▶ THE TASK
Pull every line holding the word "EVQLVESGGRLVRTGGSLRLSCAASGFIFGYYKMGWFRQAPGKEREVVAAIGPILLTTWHADFVKGRFTISRDNAKNTVYLQMNSLKPEDTAVYYCAAADPLARFRLENIVYWGQGTQVTVSS" out of the data and copy it.

Data excerpts:
****************************************

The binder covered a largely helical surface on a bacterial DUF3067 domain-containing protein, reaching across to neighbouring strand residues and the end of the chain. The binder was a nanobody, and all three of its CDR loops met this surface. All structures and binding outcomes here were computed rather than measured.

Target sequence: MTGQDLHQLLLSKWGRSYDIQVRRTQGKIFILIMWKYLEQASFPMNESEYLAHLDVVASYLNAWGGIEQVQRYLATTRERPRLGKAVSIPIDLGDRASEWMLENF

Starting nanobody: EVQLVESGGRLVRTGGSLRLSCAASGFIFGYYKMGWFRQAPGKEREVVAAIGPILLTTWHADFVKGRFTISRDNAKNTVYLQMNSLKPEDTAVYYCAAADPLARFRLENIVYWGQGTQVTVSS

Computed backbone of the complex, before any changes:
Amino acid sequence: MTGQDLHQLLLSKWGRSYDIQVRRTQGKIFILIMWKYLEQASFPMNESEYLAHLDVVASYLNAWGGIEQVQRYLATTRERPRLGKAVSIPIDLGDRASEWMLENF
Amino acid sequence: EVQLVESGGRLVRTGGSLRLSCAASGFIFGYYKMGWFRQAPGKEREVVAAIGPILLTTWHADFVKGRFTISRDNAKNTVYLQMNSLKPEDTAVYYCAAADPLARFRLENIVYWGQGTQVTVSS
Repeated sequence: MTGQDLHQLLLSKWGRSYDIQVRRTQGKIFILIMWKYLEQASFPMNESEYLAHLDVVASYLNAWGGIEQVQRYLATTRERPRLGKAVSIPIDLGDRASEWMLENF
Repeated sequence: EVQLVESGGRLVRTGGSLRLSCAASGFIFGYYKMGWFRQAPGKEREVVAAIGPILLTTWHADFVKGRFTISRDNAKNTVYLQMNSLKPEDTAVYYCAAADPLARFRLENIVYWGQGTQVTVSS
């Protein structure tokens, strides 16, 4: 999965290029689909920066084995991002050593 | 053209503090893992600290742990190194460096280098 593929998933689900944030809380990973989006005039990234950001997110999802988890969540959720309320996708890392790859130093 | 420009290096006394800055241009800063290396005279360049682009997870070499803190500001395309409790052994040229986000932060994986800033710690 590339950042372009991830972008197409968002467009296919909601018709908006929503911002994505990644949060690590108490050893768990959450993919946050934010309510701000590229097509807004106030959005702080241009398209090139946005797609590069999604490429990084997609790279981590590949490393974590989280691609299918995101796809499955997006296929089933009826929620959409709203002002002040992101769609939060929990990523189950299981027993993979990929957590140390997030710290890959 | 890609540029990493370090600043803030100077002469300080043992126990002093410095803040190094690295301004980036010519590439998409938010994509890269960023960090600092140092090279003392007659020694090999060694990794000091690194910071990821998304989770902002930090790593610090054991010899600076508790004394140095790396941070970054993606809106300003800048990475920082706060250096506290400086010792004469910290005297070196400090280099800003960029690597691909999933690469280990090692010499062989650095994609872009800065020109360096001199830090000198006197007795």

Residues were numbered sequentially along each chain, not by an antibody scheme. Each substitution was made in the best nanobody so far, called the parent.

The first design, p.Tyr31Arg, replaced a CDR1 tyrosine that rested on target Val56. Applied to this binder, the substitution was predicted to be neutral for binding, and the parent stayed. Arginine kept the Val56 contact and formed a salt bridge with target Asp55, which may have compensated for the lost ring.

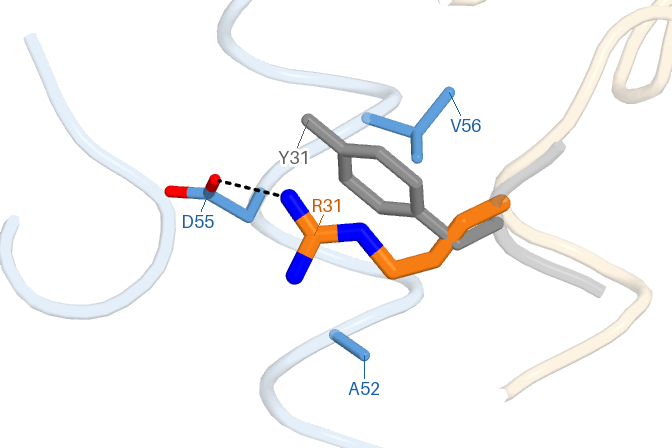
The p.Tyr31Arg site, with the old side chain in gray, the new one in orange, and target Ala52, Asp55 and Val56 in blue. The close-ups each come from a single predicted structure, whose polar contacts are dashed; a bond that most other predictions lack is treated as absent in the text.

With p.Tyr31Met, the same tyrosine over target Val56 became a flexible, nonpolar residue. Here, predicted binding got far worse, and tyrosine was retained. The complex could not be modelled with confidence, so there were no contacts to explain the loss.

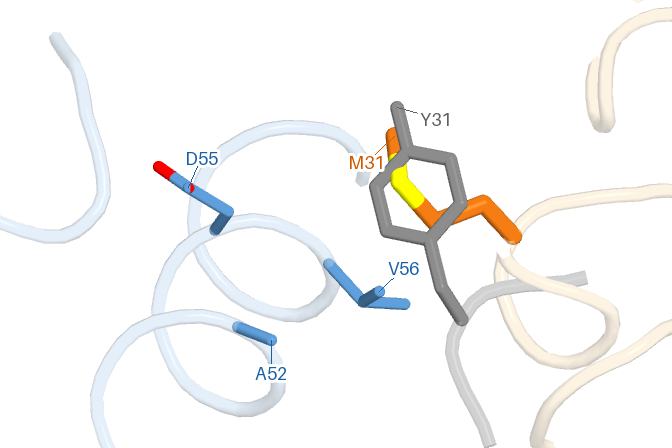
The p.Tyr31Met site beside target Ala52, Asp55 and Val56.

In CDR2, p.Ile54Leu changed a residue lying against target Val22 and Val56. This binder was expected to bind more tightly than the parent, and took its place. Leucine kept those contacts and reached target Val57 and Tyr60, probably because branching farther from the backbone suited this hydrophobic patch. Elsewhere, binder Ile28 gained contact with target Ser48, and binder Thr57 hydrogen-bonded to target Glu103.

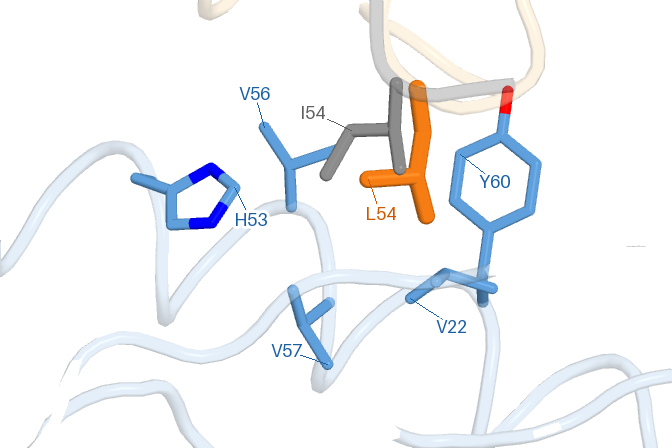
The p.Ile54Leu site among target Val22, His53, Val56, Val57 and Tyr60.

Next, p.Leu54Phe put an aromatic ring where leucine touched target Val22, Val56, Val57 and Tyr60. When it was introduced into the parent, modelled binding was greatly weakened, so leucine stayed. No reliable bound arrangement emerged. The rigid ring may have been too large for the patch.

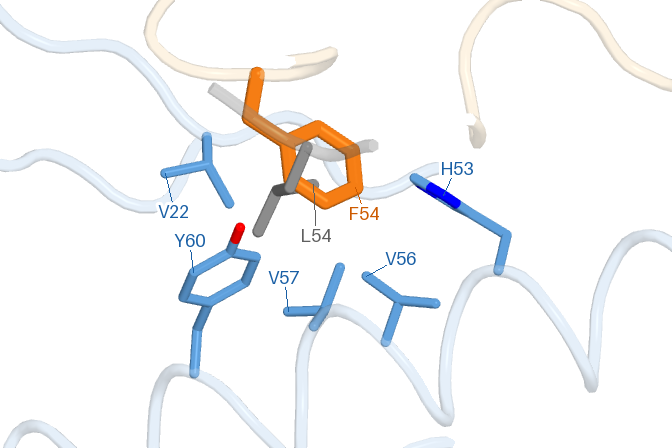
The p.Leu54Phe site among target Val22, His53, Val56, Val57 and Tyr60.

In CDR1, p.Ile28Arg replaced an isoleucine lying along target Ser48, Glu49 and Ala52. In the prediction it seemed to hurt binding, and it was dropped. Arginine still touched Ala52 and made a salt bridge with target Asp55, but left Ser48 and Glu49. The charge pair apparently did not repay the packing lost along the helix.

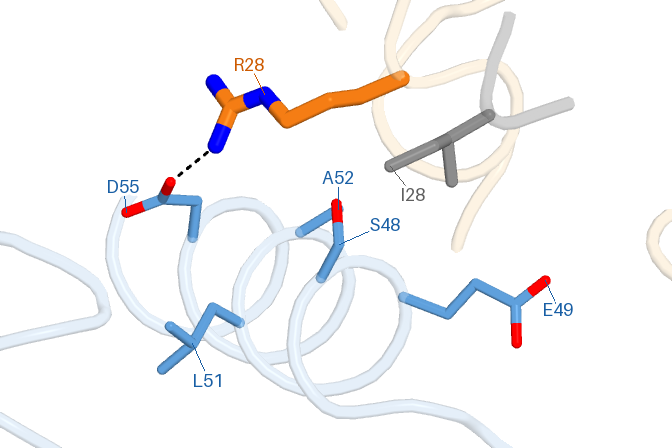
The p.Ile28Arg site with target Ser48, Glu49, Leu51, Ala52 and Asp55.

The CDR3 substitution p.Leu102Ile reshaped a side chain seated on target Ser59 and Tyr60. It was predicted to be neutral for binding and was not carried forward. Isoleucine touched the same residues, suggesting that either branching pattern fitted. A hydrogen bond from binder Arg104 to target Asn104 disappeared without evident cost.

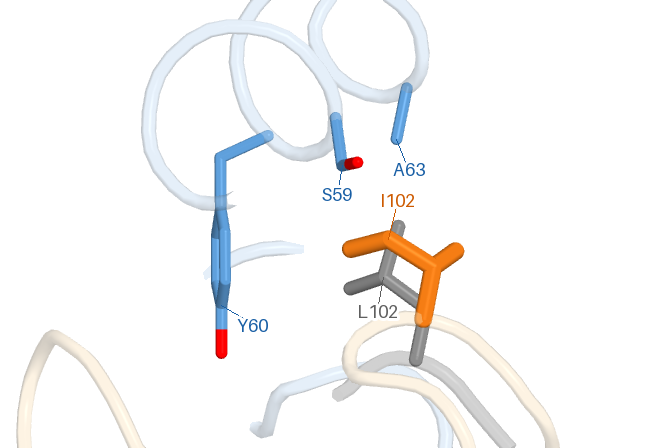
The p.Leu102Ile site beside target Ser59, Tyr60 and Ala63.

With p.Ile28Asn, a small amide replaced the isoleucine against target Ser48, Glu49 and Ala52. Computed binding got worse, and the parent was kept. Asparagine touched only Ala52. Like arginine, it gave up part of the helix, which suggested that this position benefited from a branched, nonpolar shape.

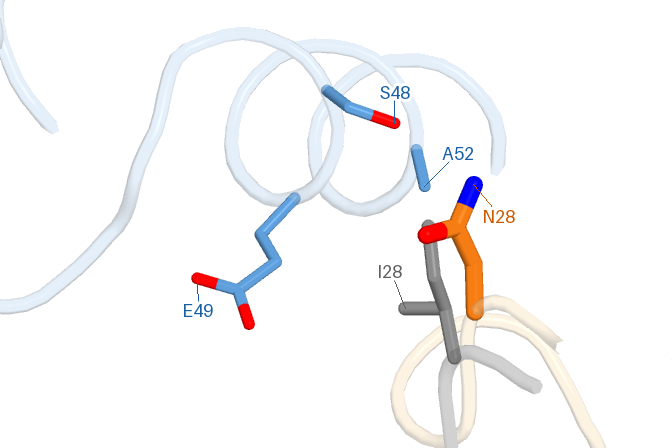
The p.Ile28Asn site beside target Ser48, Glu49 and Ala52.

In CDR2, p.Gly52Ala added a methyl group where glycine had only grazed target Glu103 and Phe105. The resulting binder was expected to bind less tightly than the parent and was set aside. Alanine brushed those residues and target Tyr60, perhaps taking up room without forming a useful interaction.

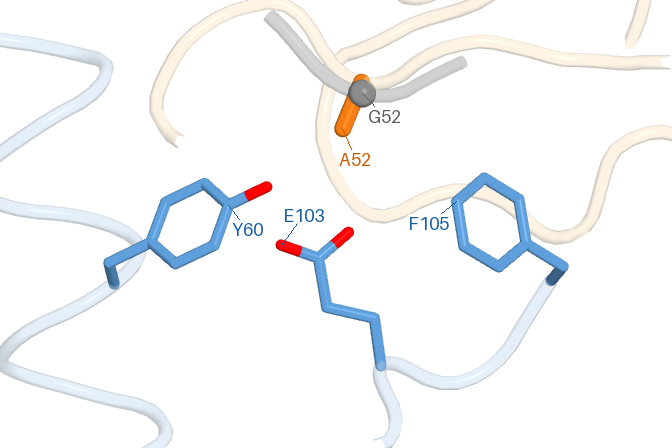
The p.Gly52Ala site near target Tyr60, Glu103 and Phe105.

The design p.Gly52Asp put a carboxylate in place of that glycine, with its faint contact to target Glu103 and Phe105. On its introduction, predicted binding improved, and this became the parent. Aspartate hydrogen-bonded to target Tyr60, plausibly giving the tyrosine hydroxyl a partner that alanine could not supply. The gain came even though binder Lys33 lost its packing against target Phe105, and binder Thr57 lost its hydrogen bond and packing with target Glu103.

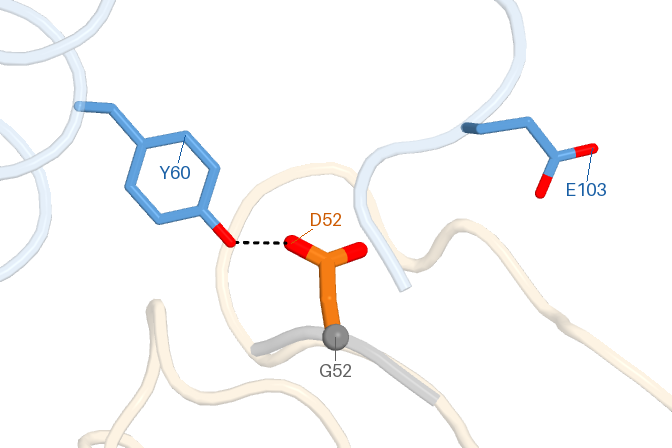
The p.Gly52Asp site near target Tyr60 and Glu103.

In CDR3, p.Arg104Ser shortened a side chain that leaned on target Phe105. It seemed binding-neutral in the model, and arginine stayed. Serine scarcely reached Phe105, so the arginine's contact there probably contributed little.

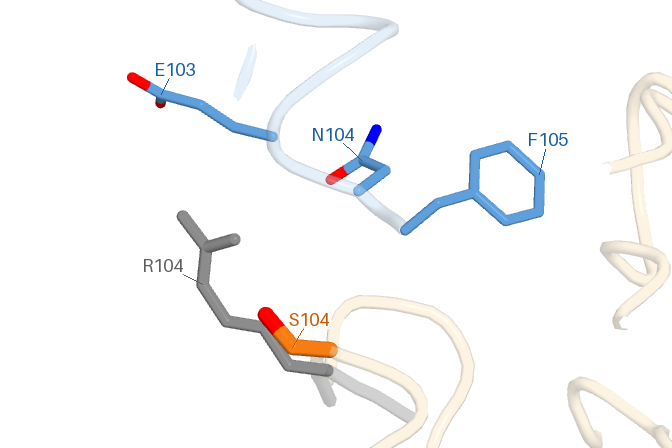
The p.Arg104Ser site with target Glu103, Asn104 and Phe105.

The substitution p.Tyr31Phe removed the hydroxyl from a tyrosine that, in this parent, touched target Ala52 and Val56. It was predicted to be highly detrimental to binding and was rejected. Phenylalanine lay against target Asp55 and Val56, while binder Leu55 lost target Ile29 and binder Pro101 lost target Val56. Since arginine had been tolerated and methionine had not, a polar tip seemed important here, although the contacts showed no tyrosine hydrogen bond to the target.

****************************************

▶ REPLY TO THE EXERCISE
Starting nanobody: EVQLVESGGRLVRTGGSLRLSCAASGFIFGYYKMGWFRQAPGKEREVVAAIGPILLTTWHADFVKGRFTISRDNAKNTVYLQMNSLKPEDTAVYYCAAADPLARFRLENIVYWGQGTQVTVSS
Amino acid sequence: EVQLVESGGRLVRTGGSLRLSCAASGFIFGYYKMGWFRQAPGKEREVVAAIGPILLTTWHADFVKGRFTISRDNAKNTVYLQMNSLKPEDTAVYYCAAADPLARFRLENIVYWGQGTQVTVSS
Repeated sequence: EVQLVESGGRLVRTGGSLRLSCAASGFIFGYYKMGWFRQAPGKEREVVAAIGPILLTTWHADFVKGRFTISRDNAKNTVYLQMNSLKPEDTAVYYCAAADPLARFRLENIVYWGQGTQVTVSS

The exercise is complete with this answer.